Objectives- To find out the spectrum of genetic mutations in patients with early infantile epileptic encephalopathy of unknown etiology.

Methods- Next generation sequencing was performed in 51 children (51% females) between January 2014 and June 2016 with any of the following features- 1. Early onset epileptic encephalopathy without clear etiology with normal/ non conclusive MRI and/or metabolic screen. 2. Clinical suspicion of SCN related severe epilepsy.

Results- Significant gene mutations were seen in 26/51(51%) subjects, 17 and 8 had variations of uncertain significance and normal panels respectively. The most common gene mutation seen was SCN1A (13/26) and the other mutations seen were KCNT1, SLC2A1, CDKL5, WWOX, TREX1, PCDH19, ARX, GABRG2 and STXBP1. Parental analysis was done in 19 subjects and helped in assessing non-pathogenicity of some mutations which were earlier thought to be of possible significance.

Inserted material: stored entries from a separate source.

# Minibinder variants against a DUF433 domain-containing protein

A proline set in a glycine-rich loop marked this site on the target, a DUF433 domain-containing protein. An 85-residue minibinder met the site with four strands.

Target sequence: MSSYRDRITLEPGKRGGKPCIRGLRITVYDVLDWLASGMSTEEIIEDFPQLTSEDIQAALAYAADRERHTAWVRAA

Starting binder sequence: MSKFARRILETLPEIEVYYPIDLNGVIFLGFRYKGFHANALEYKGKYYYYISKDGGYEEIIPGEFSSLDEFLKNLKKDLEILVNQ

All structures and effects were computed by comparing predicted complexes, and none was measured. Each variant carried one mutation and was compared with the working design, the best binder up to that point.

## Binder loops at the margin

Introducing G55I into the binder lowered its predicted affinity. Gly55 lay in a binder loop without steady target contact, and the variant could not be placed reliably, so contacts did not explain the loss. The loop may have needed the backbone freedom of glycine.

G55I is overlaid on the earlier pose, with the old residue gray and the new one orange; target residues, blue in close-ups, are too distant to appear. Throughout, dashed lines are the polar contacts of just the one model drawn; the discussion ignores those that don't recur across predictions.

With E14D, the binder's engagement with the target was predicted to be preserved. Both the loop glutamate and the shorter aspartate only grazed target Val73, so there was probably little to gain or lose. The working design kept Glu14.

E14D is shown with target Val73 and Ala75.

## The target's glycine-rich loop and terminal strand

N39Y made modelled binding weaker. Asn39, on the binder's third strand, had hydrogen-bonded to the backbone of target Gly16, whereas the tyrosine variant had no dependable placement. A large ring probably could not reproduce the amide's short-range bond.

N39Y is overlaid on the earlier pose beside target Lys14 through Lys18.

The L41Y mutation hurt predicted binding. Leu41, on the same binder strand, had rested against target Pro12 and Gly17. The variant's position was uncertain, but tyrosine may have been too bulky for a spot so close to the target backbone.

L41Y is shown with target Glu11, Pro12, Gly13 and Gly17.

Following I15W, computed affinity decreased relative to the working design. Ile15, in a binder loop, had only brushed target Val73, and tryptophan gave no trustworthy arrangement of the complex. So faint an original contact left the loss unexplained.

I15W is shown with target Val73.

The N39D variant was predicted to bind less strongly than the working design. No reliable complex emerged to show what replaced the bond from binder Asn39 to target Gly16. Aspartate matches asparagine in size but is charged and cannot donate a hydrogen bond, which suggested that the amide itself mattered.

Conclusions- More than half of our patients had significant genetic mutations and this shows the importance of NGS for early onset epileptic encephalopathy with unknown etiology. Parental studies, genetic counselling and prenatal diagnosis should be offered to all patients with positive diagnosis. Knowing the etiology can dictate managementi.e. ketogenic diet for SLC2A1 mutation and avoiding sodium channel blockers in SCN1A mutation, early use of stiripentol in SCN1A/ KCNT1 gene mutations etc.